§ Aim of the exercise
In the records below, some lines hold the word "impaired". Copy each of those lines.

§ Data to process
§

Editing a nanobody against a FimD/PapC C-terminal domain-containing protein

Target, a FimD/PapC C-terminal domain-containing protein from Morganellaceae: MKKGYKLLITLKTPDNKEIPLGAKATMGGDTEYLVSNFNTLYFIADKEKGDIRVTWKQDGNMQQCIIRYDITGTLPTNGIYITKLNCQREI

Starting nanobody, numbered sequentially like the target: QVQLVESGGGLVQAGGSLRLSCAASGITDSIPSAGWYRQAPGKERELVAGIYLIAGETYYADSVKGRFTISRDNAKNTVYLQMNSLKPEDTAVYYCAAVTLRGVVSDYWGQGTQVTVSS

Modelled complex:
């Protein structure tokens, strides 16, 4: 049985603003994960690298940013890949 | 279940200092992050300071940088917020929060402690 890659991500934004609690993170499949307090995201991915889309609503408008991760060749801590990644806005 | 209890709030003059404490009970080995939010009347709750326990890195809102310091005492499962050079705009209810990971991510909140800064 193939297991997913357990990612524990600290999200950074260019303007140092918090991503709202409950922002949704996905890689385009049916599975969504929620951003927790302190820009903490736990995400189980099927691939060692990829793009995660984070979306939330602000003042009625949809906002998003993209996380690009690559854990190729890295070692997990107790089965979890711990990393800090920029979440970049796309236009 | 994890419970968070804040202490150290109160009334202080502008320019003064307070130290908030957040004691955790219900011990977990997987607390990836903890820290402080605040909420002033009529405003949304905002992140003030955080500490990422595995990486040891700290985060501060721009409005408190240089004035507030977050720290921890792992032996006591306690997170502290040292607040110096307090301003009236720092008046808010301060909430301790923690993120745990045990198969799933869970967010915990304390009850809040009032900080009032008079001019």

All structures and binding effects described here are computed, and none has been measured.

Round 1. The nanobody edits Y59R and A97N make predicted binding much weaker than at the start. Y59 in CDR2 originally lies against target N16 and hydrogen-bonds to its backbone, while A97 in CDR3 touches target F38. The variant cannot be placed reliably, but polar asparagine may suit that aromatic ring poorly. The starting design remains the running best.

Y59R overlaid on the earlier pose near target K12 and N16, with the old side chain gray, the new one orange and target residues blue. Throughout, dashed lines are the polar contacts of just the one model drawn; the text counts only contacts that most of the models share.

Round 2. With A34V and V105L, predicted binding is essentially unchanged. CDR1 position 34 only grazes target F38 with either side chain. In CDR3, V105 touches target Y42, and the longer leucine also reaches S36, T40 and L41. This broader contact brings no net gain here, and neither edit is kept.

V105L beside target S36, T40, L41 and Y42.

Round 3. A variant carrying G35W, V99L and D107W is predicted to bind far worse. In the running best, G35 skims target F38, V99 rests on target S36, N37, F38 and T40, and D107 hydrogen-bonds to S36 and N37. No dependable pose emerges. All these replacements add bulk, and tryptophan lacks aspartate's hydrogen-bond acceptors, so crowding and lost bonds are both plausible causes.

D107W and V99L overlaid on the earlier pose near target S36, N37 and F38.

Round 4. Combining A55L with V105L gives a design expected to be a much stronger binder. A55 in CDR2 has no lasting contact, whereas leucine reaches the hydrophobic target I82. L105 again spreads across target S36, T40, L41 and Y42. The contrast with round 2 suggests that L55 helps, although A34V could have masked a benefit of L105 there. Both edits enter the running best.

§

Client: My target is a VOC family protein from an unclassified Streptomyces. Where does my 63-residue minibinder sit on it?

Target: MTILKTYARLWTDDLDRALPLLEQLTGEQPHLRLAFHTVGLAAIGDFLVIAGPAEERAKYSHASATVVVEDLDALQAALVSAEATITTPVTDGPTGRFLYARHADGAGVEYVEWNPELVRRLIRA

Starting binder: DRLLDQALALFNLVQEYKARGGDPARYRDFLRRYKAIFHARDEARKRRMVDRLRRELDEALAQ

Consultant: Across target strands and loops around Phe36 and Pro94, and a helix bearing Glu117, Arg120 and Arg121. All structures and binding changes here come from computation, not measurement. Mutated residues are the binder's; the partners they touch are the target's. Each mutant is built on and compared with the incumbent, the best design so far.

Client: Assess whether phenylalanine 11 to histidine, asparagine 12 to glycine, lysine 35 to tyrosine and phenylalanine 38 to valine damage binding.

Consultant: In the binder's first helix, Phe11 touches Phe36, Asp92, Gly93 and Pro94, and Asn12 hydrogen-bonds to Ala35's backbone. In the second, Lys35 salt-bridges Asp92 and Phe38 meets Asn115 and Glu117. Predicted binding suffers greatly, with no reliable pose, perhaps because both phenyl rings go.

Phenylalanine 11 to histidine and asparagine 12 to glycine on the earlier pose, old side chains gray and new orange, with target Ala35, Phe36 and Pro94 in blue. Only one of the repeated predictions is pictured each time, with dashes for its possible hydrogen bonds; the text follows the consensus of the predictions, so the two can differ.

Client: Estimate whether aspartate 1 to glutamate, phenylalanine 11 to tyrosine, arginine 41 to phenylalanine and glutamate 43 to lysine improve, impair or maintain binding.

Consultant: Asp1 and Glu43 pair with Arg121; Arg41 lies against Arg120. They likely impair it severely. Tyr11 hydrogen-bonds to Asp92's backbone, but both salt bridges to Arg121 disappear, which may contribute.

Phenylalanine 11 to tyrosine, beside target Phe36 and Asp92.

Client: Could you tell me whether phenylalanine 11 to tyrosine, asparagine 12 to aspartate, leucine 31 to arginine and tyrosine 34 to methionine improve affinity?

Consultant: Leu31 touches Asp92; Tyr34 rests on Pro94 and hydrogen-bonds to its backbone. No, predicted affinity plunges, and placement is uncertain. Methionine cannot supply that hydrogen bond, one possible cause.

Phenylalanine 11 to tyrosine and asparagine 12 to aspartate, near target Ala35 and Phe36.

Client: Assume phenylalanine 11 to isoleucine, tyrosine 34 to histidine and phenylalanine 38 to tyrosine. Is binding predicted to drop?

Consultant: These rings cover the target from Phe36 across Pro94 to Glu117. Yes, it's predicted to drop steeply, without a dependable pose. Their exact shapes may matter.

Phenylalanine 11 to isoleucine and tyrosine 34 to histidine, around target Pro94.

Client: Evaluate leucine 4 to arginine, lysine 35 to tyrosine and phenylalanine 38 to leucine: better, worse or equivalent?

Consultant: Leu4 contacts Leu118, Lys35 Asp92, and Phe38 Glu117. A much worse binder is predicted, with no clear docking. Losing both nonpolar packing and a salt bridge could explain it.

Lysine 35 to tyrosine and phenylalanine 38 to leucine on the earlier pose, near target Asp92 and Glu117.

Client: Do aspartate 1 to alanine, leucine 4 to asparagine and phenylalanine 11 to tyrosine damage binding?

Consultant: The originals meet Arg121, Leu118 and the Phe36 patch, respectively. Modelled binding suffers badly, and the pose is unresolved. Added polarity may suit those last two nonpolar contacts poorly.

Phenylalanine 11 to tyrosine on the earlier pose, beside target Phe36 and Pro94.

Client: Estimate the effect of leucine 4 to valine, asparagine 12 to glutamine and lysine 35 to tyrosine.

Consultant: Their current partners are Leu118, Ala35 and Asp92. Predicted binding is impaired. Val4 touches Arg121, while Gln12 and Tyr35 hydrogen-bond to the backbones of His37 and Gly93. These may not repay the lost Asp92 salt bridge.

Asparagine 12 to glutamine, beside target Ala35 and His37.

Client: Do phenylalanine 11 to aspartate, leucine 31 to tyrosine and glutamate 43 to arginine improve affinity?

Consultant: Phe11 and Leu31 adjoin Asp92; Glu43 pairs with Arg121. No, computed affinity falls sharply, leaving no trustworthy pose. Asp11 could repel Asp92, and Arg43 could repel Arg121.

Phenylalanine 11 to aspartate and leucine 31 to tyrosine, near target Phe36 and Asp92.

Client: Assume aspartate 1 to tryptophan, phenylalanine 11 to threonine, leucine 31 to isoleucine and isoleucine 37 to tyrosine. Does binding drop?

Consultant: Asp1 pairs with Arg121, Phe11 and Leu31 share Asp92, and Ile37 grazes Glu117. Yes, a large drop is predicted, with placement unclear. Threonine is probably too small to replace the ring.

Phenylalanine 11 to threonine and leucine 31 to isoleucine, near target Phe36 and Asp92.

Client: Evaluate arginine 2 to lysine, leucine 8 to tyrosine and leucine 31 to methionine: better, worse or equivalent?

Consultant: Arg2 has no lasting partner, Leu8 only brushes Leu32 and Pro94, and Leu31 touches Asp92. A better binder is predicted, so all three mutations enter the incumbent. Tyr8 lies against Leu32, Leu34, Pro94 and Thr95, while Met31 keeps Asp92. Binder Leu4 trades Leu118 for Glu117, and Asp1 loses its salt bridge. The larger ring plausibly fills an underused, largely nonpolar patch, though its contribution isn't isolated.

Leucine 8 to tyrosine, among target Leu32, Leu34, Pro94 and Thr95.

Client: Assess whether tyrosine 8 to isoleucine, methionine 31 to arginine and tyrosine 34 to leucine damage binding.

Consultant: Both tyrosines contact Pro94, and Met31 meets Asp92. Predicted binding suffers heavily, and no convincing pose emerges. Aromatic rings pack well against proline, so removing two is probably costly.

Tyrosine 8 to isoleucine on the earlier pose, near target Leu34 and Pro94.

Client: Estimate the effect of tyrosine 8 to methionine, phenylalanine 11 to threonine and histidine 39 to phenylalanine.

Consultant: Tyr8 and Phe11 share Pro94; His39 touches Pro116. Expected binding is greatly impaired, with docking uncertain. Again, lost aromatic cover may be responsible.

§

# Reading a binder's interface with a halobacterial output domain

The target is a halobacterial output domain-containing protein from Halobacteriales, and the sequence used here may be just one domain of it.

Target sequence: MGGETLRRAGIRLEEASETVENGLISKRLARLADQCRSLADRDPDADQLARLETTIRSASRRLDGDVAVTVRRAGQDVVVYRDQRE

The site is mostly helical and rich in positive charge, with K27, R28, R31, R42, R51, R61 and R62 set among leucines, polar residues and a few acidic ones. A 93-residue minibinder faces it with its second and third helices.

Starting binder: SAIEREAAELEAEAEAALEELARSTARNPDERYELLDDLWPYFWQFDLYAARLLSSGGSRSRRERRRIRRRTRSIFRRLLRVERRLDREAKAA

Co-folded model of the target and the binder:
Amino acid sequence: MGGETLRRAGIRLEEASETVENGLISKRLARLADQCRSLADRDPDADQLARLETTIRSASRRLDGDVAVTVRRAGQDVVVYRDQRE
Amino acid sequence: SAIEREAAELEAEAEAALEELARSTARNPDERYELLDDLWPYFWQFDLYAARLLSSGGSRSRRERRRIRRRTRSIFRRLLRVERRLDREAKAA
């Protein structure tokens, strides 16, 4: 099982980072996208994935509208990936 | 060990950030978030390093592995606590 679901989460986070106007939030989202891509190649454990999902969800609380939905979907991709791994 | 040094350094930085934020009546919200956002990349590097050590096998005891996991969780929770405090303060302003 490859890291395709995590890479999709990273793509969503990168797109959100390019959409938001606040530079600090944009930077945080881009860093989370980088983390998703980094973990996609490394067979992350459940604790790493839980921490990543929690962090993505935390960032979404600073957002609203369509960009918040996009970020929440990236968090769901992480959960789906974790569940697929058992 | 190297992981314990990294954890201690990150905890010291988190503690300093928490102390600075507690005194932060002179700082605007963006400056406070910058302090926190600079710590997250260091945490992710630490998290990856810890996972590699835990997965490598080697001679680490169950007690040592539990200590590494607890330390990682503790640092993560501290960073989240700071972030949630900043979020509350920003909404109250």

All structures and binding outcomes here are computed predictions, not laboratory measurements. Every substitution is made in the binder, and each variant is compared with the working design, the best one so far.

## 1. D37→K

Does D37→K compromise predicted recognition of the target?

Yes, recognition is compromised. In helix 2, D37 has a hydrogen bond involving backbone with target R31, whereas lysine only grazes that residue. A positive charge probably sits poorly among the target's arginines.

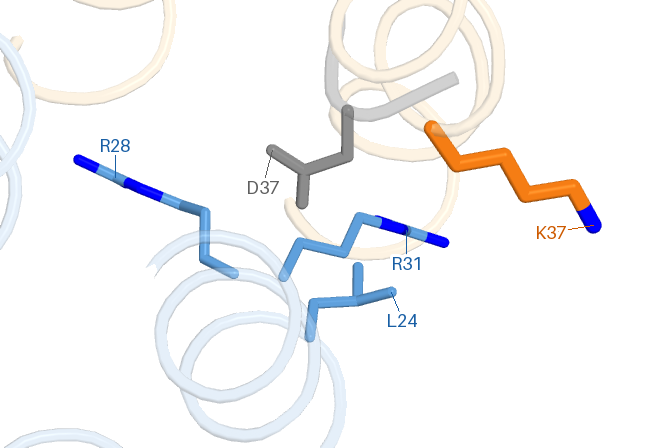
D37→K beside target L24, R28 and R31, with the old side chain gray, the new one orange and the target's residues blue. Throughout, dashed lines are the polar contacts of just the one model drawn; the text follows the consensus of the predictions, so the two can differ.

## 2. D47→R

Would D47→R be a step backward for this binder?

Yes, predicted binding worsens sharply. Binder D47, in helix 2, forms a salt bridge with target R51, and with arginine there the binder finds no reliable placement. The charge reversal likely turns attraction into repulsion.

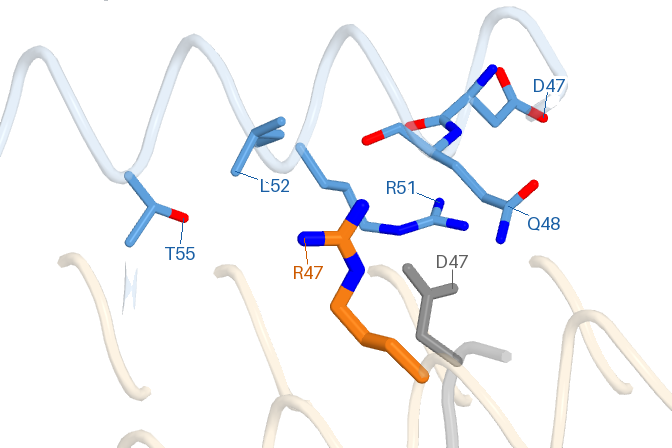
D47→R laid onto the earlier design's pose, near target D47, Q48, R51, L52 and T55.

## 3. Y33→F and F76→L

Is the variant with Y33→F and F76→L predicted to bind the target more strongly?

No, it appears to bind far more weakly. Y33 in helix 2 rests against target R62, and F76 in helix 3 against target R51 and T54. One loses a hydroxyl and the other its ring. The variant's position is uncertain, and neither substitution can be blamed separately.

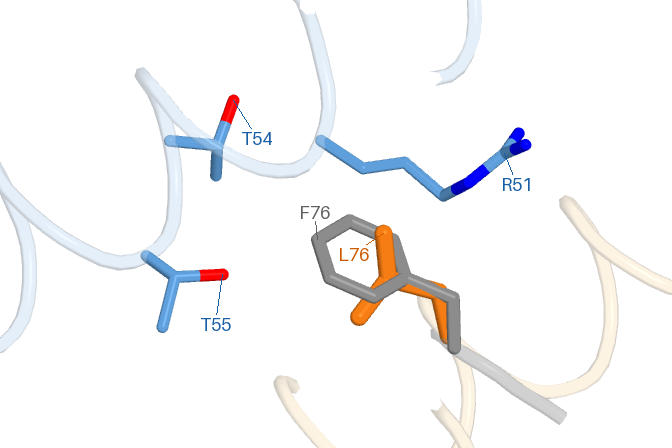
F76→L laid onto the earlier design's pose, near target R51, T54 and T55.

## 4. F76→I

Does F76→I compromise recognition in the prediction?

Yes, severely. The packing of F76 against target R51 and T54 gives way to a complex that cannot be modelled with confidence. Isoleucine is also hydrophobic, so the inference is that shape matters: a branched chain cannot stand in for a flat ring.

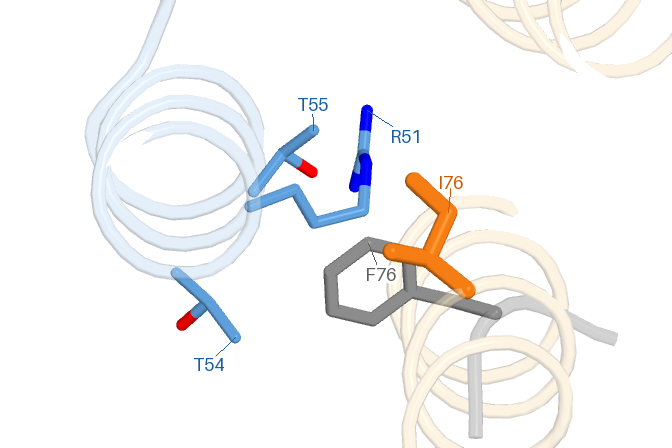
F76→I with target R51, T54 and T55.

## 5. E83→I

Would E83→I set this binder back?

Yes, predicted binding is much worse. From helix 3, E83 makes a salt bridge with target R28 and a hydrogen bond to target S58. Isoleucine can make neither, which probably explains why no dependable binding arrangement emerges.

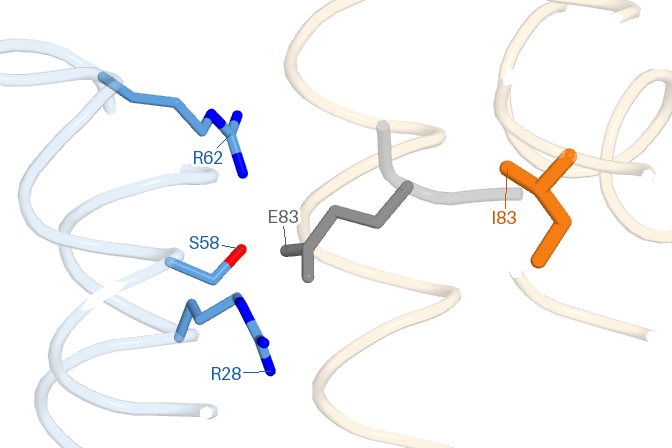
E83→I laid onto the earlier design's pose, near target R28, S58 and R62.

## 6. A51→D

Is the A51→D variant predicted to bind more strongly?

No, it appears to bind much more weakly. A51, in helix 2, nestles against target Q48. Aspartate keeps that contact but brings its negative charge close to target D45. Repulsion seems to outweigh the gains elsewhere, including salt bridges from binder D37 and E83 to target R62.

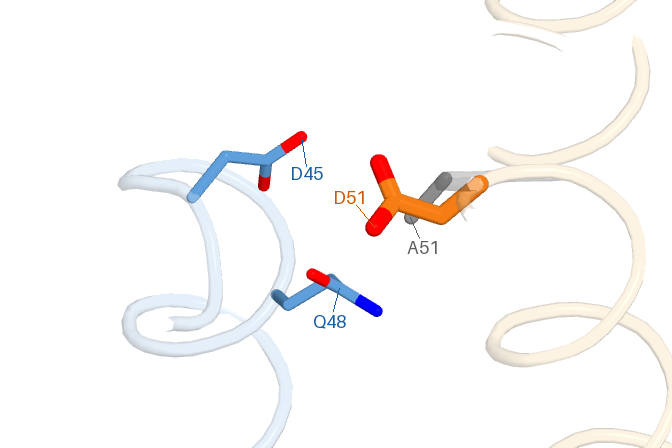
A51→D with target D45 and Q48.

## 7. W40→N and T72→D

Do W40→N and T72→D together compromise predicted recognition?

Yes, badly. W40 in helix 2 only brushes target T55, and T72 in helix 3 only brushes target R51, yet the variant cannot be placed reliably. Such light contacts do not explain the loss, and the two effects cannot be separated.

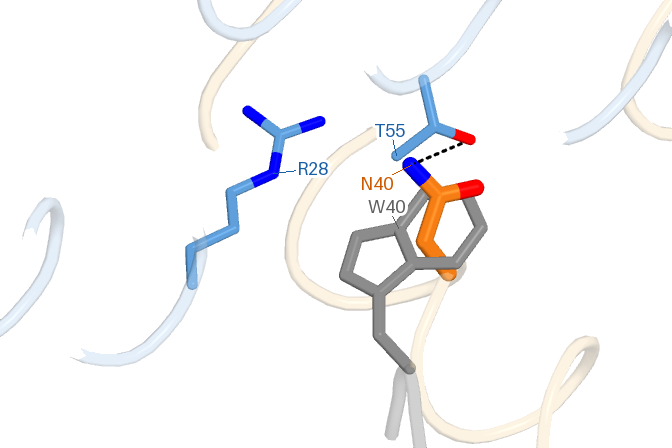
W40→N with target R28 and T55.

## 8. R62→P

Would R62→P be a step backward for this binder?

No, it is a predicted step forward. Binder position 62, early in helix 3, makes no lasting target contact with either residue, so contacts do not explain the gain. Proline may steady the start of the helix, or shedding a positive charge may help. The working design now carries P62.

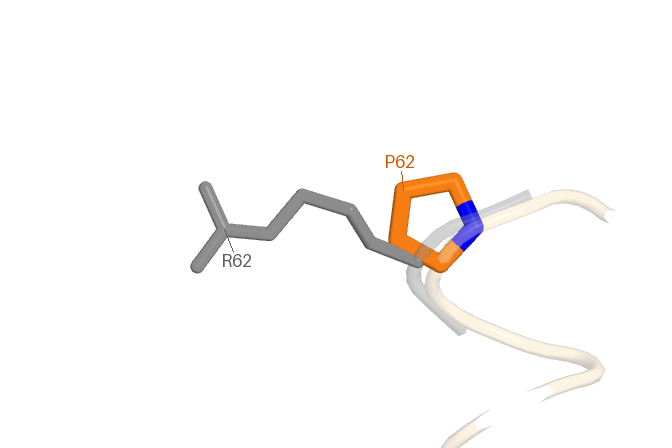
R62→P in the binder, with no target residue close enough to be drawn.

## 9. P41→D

§

§ Exercise result
Consultant: Their current partners are Leu118, Ala35 and Asp92. Predicted binding is impaired. Val4 touches Arg121, while Gln12 and Tyr35 hydrogen-bond to the backbones of His37 and Gly93. These may not repay the lost Asp92 salt bridge.
Consultant: Tyr8 and Phe11 share Pro94; His39 touches Pro116. Expected binding is greatly impaired, with docking uncertain. Again, lost aromatic cover may be responsible.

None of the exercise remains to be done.